Top1. Forests And Climates
The world’s climates and forests are intimately interlinked. Dense communities of tree species can only grow in environments with sufficient soil water. Where mean annual precipitation is less than about one meter, continuous forests are commonly replaced by smaller woody vegetation (e.g. scrub forests, dry thickets), grasslands (e.g. savannas, steppes) or deserts. In these dry regions tree stands and forests may only be found in topographic depressions where water accumulates and is stored well into the dry season, e.g. along river beds and in periodic floodplains (Whittaker, 1975). Likewise, primary productivity in forests is principally related to rainfall as well as temperature, ranging from averages of about 2200 g m-2 yr-1 in lush tropical rainforests (trees of more than 30 m height and mean woody biomass of around 45 kg m-2) to 800 g m-2 yr-1 in the northern taiga forests (stunted trees of less than 15 m height and woody biomass of around 20 kg m-2; Gurevitch et al., 2006). Seasonal weather patterns also influence tree physiology and determine the distribution of forest biomes, e.g. temperate deciduous forests occur in regions characterized by cold winters, whereas dry deciduous forests are widespread in parts of South and Southeast Asia that are influenced by the monsoon. The growing season of these vast deciduous northern forests is reflected as a small seasonal decrease in atmospheric carbon dioxide measured at weather stations around the northern hemisphere.
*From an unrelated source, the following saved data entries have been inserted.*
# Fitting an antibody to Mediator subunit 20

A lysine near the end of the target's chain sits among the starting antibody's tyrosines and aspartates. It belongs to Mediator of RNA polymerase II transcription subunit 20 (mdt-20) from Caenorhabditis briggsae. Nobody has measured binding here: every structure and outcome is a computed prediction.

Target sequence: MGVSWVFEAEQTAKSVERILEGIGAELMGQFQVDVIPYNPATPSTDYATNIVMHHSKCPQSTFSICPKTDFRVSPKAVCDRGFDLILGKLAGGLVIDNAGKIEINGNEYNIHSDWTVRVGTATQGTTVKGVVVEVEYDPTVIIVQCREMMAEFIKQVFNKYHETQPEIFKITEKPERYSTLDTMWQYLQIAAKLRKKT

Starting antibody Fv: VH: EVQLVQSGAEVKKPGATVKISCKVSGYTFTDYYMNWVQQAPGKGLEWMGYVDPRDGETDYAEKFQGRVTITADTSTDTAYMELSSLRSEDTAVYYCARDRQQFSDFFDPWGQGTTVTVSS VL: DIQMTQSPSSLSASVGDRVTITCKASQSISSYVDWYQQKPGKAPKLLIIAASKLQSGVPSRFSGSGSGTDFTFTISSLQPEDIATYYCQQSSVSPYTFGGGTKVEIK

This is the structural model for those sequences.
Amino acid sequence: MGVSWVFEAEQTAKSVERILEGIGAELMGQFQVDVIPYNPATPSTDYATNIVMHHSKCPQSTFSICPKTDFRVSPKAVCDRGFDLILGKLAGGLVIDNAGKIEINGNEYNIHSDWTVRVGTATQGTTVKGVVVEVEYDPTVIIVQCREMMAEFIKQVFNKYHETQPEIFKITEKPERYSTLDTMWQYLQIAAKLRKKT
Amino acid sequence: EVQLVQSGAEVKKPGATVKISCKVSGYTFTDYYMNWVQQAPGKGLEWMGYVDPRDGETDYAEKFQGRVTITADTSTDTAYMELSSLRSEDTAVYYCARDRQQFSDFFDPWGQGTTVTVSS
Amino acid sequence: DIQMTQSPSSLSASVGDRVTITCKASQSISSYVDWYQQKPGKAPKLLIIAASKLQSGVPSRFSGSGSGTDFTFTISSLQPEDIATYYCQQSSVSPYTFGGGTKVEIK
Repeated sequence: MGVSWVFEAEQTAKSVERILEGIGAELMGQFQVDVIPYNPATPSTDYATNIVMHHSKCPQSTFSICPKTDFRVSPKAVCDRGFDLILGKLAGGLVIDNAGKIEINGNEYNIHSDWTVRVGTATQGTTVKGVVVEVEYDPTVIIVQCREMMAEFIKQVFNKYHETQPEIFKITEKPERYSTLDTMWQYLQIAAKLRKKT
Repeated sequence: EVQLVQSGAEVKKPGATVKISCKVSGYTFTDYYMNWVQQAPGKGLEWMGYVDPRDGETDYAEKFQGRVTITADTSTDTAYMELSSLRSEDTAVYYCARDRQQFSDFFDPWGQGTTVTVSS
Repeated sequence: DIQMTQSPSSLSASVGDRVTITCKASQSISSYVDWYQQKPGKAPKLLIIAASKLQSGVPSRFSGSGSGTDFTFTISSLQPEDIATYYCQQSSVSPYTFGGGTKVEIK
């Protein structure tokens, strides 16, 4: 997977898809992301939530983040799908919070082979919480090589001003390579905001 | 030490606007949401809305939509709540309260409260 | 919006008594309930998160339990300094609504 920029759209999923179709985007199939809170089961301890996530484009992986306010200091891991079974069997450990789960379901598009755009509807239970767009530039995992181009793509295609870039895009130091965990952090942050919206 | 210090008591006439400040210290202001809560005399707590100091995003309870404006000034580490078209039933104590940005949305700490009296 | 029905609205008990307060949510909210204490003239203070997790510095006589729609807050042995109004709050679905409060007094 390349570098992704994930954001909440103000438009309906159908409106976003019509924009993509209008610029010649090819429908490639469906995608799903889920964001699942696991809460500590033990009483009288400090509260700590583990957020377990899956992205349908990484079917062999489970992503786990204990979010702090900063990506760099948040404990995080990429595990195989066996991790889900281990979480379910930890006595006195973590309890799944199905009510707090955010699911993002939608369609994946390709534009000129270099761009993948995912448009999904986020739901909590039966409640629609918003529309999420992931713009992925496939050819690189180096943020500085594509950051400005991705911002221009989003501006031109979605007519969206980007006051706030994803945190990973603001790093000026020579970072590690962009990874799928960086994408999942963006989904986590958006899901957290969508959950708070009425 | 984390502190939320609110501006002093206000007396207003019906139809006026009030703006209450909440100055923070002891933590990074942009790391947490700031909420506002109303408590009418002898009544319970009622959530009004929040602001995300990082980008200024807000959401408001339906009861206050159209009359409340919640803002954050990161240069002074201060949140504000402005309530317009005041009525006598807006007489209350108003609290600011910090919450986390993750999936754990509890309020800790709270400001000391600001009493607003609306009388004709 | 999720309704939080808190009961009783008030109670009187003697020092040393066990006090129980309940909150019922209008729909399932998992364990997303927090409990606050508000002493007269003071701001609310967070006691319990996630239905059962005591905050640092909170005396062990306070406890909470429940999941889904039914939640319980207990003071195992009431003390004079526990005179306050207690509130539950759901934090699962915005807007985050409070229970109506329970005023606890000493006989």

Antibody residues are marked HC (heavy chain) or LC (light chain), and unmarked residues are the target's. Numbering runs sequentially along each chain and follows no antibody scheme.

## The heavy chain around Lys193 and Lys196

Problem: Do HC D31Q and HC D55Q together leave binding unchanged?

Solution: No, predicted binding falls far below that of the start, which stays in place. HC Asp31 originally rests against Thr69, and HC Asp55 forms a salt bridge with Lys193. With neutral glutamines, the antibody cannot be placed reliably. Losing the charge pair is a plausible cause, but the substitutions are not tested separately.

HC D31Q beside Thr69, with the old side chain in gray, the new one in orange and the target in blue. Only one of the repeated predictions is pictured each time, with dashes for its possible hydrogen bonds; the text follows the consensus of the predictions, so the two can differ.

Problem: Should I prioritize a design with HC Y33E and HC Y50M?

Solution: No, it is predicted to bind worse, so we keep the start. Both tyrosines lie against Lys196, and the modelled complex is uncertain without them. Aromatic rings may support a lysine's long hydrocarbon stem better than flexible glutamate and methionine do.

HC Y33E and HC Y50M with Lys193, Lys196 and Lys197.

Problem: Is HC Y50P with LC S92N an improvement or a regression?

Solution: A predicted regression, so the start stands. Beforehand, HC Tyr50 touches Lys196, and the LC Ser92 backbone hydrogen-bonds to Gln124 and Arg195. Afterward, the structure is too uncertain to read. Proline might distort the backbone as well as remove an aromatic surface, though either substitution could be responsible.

Ever since their evolution, forests have been influencing the gas composition in the atmosphere, which in turn influenced temperatures and weather patterns on planet Earth (Zachos et al., 2001, Sigman & Boyle, 2000). The accumulation of oxygen in the atmosphere and the absorption of carbon dioxide into the biosphere and earth crust began with the evolution of photosynthesis in algae around 3500 million years ago. After the ‘great oxygenation event’ around 2400 million years ago plants began to spread and diversify on land (Anbar et al., 2007, Dole, 1965). Carbon sequestration further increased when woody vascular plants started reaching for the sun in the middle Devonian (ca. 385 million years ago), and during the Carboniferous (ca. 359 million years ago) biomass accumulation reached a first climax in tropical peat swamp forests of Pangaea, which lead to the formation of large coal deposits (Ghazoul & Sheil, 2010).
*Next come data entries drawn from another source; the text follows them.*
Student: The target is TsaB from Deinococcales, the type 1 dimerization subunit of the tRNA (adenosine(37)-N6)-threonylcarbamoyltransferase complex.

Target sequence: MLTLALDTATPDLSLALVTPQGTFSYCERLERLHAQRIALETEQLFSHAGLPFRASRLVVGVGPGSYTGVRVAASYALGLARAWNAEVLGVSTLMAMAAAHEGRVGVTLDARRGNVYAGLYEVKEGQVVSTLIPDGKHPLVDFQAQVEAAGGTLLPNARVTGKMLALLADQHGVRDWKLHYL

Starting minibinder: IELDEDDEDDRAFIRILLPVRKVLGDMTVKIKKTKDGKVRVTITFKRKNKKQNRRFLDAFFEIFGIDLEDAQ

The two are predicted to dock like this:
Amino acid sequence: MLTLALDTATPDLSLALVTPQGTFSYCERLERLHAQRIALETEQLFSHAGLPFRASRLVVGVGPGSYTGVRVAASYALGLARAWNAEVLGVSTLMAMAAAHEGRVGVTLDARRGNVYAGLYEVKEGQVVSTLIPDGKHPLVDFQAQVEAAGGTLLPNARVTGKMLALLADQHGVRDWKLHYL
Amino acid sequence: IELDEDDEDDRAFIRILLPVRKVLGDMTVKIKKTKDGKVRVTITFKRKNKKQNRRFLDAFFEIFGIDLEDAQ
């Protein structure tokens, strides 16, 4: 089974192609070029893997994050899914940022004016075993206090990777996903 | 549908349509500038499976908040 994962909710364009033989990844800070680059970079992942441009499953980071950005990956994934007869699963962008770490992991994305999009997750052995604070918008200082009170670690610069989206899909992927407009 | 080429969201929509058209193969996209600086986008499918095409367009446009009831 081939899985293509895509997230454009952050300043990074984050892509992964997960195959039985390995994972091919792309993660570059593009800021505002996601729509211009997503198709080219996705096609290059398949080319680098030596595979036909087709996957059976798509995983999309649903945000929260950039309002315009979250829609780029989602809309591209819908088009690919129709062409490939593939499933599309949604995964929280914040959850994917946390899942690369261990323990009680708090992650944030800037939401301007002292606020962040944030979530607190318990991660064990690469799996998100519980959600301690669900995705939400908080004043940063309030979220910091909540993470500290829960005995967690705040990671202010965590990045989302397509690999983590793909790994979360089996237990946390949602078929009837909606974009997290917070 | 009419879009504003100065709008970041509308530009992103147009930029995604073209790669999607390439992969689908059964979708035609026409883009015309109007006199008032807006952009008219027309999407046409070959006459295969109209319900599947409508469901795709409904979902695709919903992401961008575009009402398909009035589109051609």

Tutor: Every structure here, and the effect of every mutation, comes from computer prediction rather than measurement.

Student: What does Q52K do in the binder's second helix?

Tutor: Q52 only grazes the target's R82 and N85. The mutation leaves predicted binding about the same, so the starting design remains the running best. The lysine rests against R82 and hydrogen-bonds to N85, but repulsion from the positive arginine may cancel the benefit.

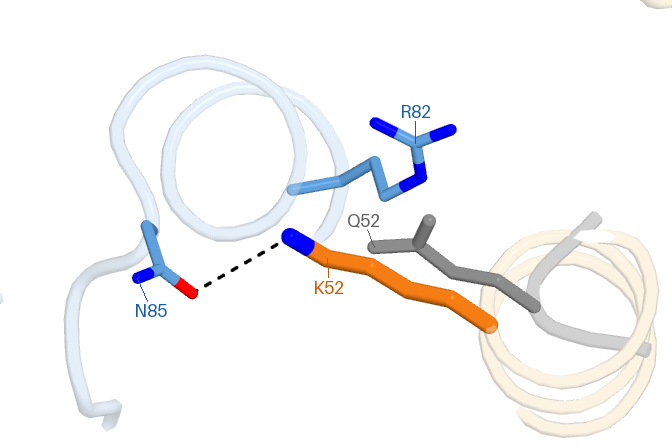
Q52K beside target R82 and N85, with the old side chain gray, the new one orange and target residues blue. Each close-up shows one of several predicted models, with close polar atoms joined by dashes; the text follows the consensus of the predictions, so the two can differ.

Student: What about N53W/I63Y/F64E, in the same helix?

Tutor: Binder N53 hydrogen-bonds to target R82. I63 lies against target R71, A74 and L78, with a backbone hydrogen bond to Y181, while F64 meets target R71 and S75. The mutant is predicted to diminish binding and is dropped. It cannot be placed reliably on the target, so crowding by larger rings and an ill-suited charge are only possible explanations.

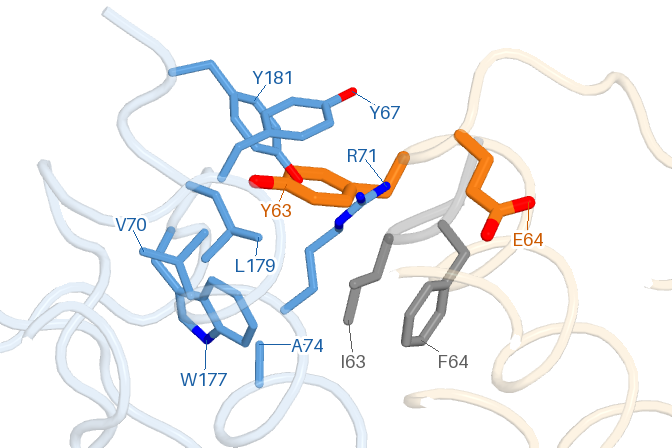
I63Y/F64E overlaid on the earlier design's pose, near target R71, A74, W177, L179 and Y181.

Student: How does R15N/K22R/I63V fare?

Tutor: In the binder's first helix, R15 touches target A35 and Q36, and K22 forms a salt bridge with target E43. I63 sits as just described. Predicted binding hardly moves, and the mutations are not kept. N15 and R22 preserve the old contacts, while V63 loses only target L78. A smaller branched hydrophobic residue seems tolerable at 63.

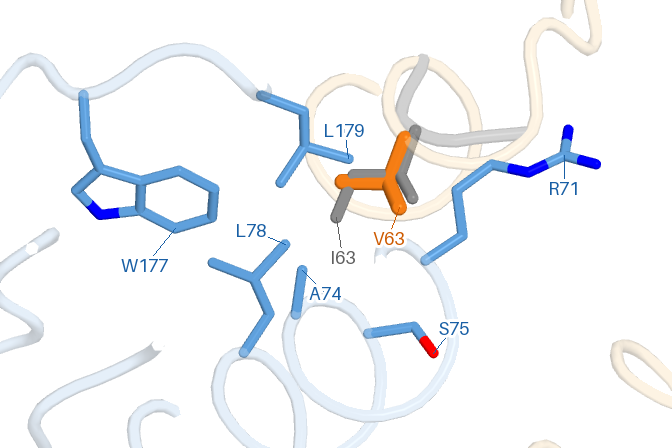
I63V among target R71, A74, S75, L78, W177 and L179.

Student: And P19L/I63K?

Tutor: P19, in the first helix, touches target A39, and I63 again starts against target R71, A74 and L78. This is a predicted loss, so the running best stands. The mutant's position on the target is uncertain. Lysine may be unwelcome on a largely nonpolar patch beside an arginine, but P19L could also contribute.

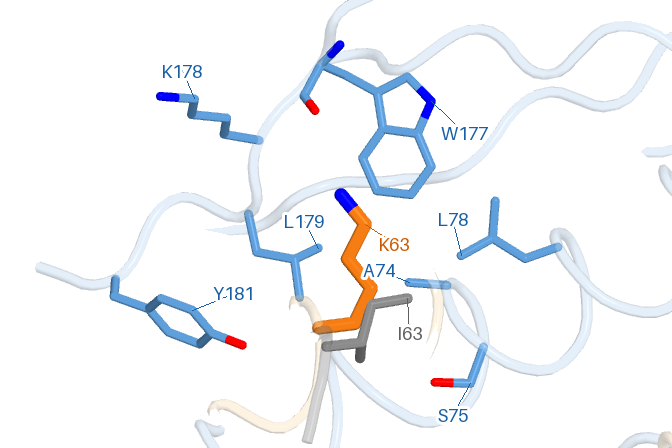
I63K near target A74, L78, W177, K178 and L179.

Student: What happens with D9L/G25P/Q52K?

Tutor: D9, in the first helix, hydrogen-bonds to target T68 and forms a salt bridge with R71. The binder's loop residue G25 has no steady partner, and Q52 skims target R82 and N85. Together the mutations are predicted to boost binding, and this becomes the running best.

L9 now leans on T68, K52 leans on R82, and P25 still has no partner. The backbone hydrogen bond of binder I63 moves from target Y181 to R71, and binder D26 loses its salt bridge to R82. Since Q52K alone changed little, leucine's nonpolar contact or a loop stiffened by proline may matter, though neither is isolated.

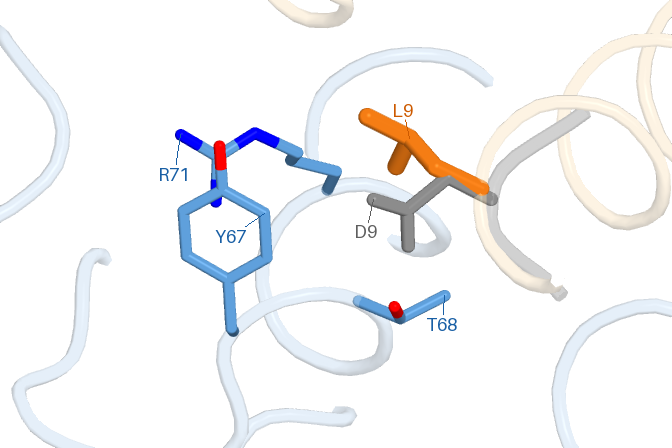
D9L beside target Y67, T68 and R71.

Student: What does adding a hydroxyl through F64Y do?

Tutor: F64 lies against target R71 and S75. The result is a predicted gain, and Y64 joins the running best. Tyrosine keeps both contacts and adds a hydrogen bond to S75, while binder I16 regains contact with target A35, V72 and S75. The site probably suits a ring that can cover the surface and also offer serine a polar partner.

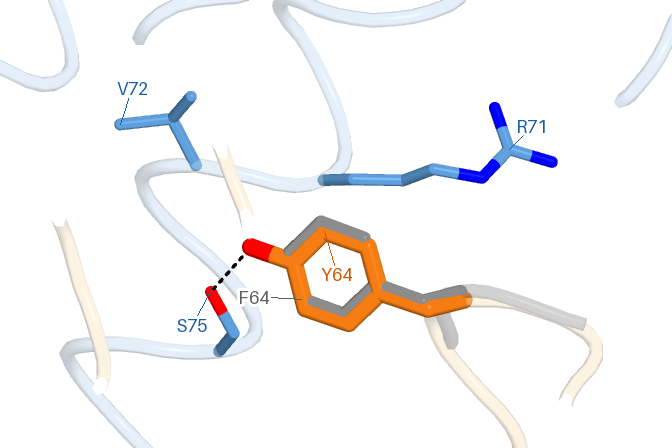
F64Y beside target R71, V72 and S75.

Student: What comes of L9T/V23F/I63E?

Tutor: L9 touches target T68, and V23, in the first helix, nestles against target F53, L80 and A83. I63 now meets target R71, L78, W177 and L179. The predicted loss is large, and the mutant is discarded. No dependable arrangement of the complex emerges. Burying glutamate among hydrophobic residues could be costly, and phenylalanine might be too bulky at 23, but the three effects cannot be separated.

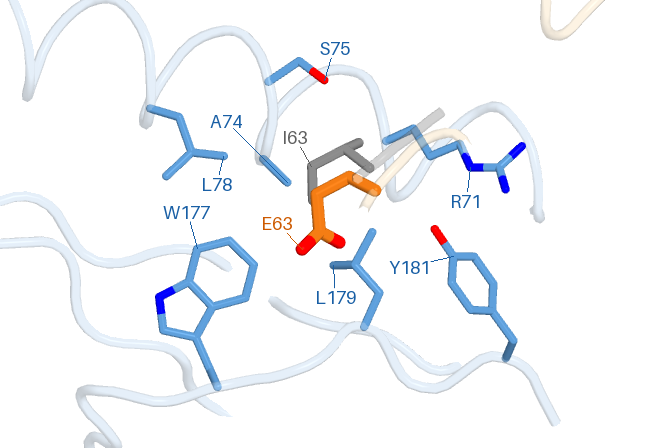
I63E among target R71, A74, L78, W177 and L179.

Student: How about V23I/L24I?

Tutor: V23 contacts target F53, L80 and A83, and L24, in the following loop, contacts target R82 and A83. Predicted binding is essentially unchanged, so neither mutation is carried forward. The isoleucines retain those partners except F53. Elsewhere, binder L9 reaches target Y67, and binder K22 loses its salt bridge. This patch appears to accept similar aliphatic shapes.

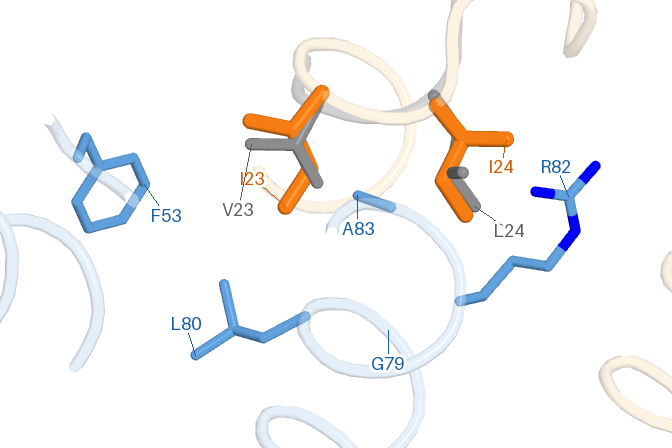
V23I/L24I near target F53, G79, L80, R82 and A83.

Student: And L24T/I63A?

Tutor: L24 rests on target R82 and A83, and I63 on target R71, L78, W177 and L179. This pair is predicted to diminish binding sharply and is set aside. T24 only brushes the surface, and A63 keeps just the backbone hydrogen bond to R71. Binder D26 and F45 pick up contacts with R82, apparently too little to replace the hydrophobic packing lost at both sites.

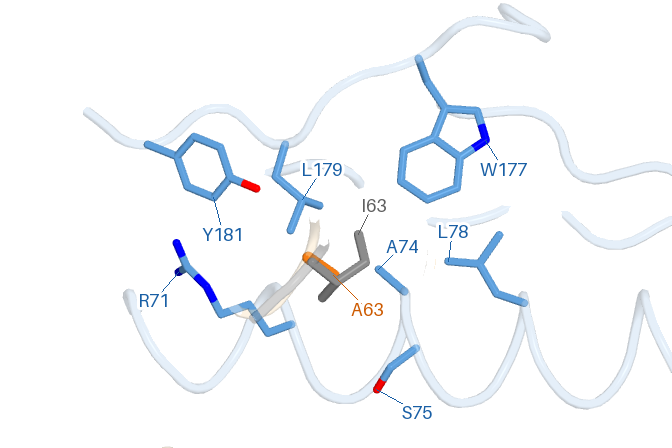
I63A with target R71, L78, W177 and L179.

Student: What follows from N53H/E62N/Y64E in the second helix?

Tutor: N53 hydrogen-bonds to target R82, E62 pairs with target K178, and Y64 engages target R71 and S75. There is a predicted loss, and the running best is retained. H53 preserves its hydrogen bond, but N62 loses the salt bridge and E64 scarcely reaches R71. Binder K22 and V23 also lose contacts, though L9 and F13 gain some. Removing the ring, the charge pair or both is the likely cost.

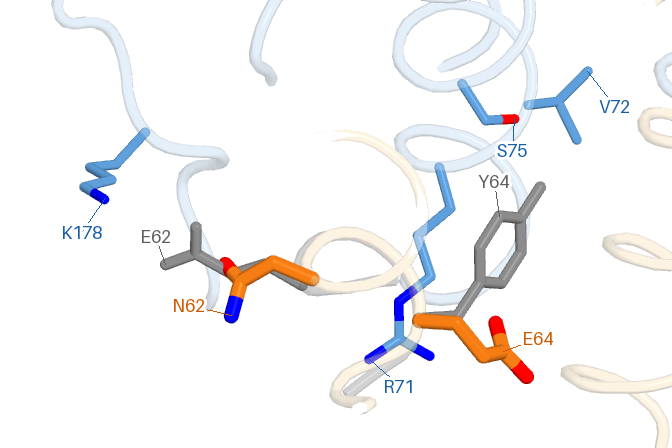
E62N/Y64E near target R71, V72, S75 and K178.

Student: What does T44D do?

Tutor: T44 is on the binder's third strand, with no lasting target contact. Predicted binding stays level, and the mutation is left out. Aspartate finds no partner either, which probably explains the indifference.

Forests are still sequestering carbon at significant rates which can offset emissions from deforestation to some degree (Lewis et al., 2009; Bunker et al., 2005). South East Asian peat soils up to >20 m deep constitute probably the largest carbon stores of any living ecosystem (Phillips, 1998). Poor drainage, permanent waterlogging, high rainfall and substrate acidification are conditions in which plant materials accumulate faster than they decay (Brady, 1997). The average rate of carbon accumulation in pristine peat swamps in Indonesia has been estimated at 0.8-1.9 t ha-1 y-1 (Immirzi & Maltby in Rieley et al., 1997), respectively 0.4-1.1 t ha-1 y-1 (Sorensen, 1993). South East Asian peat soils developed in coastal floodplains as early as 30’000 BP (Whitten et al., 1997; Page et al., 2004). On average these swamp forests may comprise about 200 t C ha-1 in the standing tree biomass and more than 2500 t C ha-1 in the peat soil (typical median depth of 5 m); this is about nine times as much carbon as is stored in tropical rainforest standing on mineral soils (Diemont et al., 1997).